The Dietary Supplement Health and Education Act of 1994 (DSHEA) requires that manufacturers or distributors of a dietary supplement containing an NDI submit a premarket safety notification (also known as an NDI notification) to FDA at least 75 days prior to the dietary supplement’s introduction into interstate commerce.  21 U.S.C. § 350b(a)(2).  The notification must detail the basis upon which the manufacturer/distributor has concluded that the NDI-containing dietary supplement will reasonably be expected to be safe.  Failure to do so renders the dietary supplement adulterated under the Federal Food, Drug, and Cosmetic Act (FDCA).  21 U.S.C. § 342(f).  However, FDA is aware of dietary supplements currently on the market for which an NDI notification was required but never submitted and estimates that roughly 3,400 additional NDI notifications should have been submitted since DSHEA’s enactment.

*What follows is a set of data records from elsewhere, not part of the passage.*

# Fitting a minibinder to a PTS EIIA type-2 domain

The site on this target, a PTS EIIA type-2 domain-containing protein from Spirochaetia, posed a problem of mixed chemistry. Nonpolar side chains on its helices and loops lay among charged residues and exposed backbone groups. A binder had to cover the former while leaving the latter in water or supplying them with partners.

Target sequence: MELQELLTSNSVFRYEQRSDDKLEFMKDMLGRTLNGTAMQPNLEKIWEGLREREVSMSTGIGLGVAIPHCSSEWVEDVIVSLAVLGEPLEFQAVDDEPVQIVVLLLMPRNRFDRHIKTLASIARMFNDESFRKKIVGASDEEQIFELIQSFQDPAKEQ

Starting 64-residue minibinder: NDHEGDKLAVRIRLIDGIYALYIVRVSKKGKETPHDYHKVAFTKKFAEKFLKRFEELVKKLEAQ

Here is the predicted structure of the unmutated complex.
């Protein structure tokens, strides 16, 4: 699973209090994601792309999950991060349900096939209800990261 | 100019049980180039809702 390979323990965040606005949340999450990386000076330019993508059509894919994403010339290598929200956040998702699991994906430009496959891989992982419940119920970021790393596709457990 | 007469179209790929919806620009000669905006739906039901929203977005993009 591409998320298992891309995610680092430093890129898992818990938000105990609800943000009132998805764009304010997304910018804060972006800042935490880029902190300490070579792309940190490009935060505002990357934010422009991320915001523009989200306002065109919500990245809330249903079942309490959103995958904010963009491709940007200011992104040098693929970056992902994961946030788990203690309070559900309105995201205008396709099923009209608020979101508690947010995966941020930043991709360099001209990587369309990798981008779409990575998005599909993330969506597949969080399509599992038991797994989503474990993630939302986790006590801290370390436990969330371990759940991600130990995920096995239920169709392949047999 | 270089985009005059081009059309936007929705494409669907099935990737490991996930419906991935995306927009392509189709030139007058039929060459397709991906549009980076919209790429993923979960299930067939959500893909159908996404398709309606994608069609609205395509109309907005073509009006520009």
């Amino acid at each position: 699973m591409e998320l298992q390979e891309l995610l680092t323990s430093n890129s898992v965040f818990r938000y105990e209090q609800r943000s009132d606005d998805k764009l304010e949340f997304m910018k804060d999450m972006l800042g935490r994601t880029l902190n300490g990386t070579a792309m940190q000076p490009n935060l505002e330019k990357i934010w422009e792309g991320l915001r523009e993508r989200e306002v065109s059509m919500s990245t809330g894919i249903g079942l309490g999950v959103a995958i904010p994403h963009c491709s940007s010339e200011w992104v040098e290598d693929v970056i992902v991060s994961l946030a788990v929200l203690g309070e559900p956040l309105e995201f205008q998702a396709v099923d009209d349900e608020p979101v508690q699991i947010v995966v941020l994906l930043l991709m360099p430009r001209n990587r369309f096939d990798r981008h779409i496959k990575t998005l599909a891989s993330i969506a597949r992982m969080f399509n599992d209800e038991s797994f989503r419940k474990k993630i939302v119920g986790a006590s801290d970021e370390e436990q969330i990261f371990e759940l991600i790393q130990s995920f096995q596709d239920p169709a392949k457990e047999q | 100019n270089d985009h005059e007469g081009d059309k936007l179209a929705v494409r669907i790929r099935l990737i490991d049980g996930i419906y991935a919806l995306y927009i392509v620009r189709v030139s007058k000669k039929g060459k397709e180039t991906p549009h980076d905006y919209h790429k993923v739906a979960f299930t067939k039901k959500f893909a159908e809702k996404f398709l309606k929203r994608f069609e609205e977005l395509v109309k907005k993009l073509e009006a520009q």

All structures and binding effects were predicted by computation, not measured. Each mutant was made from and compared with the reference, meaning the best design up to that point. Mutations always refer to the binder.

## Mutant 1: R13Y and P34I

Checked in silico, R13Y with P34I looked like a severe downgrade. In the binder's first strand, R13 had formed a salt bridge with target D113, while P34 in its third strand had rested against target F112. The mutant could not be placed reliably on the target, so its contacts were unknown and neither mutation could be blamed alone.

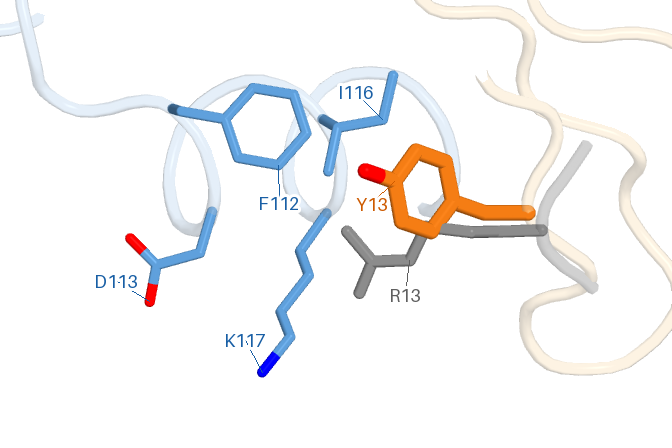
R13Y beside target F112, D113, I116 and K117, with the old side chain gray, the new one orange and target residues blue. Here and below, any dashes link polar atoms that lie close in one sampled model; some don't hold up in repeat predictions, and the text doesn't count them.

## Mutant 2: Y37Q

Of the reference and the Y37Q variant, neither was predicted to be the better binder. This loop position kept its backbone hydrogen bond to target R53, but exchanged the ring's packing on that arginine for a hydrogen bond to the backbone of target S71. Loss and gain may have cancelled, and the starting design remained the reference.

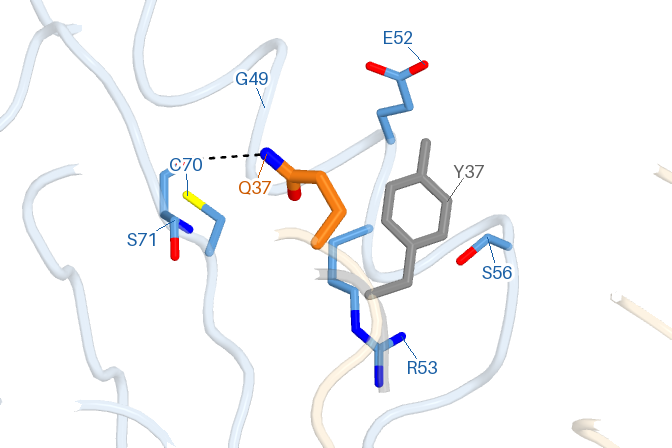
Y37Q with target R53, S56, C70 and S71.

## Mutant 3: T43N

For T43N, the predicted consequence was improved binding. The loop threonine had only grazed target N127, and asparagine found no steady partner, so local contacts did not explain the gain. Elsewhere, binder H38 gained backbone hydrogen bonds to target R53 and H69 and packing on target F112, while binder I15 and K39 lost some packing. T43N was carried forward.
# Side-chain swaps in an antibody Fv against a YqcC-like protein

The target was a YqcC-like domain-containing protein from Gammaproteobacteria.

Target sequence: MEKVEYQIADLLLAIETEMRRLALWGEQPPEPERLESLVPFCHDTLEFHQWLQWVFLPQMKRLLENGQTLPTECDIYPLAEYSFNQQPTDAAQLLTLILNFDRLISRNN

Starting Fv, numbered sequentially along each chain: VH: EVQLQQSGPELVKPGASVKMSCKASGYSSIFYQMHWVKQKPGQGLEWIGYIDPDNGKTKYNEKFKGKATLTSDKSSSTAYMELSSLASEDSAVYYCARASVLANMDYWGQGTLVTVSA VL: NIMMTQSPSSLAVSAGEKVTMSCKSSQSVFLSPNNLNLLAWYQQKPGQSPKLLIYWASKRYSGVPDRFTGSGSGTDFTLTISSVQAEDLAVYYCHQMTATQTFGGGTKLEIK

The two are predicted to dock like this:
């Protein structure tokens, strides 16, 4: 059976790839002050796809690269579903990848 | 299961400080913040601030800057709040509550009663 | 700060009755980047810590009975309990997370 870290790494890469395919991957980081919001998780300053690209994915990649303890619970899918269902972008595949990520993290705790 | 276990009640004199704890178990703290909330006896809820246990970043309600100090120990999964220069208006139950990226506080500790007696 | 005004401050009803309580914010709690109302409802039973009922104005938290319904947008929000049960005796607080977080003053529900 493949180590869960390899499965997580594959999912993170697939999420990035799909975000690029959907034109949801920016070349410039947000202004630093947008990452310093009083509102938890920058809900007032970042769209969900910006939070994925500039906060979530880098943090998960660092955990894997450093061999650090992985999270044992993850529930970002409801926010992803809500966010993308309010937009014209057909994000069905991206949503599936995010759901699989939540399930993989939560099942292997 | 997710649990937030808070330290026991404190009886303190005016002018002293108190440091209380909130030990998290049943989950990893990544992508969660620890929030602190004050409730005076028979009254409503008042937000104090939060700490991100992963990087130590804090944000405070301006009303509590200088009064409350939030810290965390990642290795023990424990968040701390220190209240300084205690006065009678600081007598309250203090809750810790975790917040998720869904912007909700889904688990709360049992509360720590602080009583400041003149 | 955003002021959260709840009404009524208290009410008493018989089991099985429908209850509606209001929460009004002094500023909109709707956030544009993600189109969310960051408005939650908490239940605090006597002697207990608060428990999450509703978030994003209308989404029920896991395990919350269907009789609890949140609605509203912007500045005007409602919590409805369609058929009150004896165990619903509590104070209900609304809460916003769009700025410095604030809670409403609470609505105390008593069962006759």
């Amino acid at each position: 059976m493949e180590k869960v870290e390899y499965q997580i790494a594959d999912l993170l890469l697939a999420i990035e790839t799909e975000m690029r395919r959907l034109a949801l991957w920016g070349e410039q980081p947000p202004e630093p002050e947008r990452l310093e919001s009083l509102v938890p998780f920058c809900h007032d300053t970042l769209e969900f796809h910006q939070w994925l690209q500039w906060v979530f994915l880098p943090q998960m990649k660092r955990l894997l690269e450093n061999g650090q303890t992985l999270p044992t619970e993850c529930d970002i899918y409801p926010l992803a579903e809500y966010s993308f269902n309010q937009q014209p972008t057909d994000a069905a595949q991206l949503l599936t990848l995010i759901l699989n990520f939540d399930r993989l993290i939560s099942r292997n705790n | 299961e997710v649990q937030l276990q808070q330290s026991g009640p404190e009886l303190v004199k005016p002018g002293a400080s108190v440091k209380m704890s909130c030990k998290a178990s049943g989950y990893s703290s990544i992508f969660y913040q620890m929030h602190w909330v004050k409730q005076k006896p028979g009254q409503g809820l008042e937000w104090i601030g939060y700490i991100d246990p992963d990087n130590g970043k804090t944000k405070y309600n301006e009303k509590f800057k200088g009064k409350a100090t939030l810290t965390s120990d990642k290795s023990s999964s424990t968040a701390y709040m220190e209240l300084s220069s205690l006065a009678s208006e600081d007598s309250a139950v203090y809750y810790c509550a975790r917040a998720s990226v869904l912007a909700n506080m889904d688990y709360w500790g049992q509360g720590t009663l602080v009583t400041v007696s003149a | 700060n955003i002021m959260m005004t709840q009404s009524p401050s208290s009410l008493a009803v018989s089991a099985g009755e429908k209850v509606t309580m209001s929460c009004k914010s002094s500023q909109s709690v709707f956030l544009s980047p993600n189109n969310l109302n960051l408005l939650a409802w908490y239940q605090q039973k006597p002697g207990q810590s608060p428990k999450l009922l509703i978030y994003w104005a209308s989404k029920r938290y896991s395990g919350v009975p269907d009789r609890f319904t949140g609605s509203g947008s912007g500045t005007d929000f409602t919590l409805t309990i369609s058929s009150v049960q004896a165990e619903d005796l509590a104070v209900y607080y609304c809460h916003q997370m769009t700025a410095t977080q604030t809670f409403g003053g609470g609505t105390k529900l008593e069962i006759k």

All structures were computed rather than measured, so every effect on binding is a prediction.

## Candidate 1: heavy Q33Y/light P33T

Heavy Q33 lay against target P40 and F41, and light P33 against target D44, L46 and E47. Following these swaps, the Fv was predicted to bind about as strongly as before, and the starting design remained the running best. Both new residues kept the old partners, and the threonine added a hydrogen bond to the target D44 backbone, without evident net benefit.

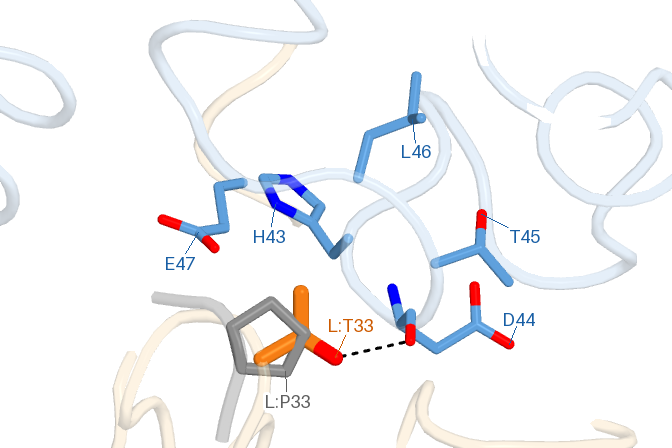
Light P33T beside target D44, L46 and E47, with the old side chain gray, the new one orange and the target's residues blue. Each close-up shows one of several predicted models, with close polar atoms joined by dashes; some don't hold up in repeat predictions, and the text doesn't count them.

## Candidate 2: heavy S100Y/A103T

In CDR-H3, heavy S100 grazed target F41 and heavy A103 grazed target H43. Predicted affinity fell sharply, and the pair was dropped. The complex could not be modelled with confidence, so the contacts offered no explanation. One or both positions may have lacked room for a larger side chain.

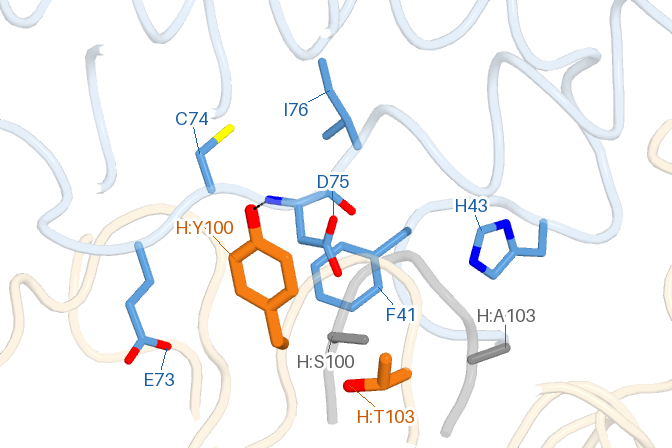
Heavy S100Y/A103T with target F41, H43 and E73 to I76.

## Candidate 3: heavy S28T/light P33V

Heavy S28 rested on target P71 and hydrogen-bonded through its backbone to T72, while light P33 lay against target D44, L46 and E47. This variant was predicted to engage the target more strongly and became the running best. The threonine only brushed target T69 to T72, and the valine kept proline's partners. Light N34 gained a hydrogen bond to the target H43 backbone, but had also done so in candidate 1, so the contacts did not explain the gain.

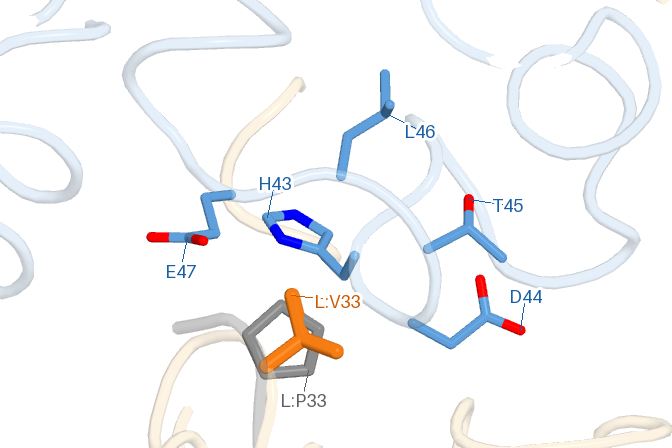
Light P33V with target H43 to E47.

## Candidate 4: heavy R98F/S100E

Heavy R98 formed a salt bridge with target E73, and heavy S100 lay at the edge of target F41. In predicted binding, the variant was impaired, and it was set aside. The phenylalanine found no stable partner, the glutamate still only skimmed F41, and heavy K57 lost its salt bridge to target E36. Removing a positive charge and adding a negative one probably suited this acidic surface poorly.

Accordingly, FDA proposes to establish a limited period of enforcement discretion with respect to the premarket safety notification under certain circumstances to allow manufacturers and distributors to submit late NDI notifications without penalty.  In order to take advantage of FDA’s enforcement discretion policy as proposed under the draft guidance, manufacturers or distributors would need to submit all information required under 21 C.F.R. § 190.6 (regarding NDI notifications) and the information recommended under section III.B of the draft guidance within 180 days of the Federal Register notice announcing the availability of the final guidance document.  Additionally, the dietary supplement would need to have been marketed in the United States as of May 20, 2022. 

Section III.B of the draft guidance recommends that NDI notifications submitted in response to this policy include the following information (in addition to the information required pursuant to FDA’s implementing regulations under 21 C.F.R. § 190.6):

  • Documentation that the dietary supplement was marketed in the United States as of May 20, 2022;
  • A copy of the dietary supplement’s current label;
  • Information to support that the product is reasonably expected to be safe (e.g., a history of safe use, safety studies, etc.); and
  • Evidence related to the product’s history of safe use since it has been on the market (including any consumer complaints or adverse events).

Notably, if finalized, FDA’s enforcement discretion policy will relate only to section 350b(a)(2)’s requirement regarding the timing for filing an NDI notification.  That is, the enforcement discretion policy will not extend to NDIs or NDI-containing dietary supplements that would otherwise be adulterated under the FDCA or to any other regulatory requirements applicable to dietary supplements.

FDA would plan to acknowledge receipt of a submission within 75 days of receipt but explicitly stated that it does not expect to complete its scientific evaluation and provide a response within that timeframe. 

Manufacturers or distributors may also be unsure whether an ingredient constitutes an NDI or whether DSHEA requires the submission of an NDI notification.  For over a decade, FDA has been working to finalize a guidance document addressing these issues and topics related to the submission of an NDI notification.  FDA issued a revised draft guidance in 2016 entitled “New Dietary Ingredient Notifications and Related Issues” (superseding a 2011 draft guidance on the same topic) which has not yet been finalized.  Consequently, and perhaps sympathetic to the lack of guidance provided to industry on this topic, FDA in this latest 2022 draft guidance encourages manufacturers and distributors to contact the Agency within the first 90 days of the enforcement discretion period if they are uncertain as to whether their products are subject to the premarket safety notification requirement. 

Comments on the draft guidance are due by July 19, 2022.

[1] A new dietary ingredient means a dietary ingredient that was not marketed in the U.S. prior to October 15, 1994. See 21 U.S.C. § 350b(d).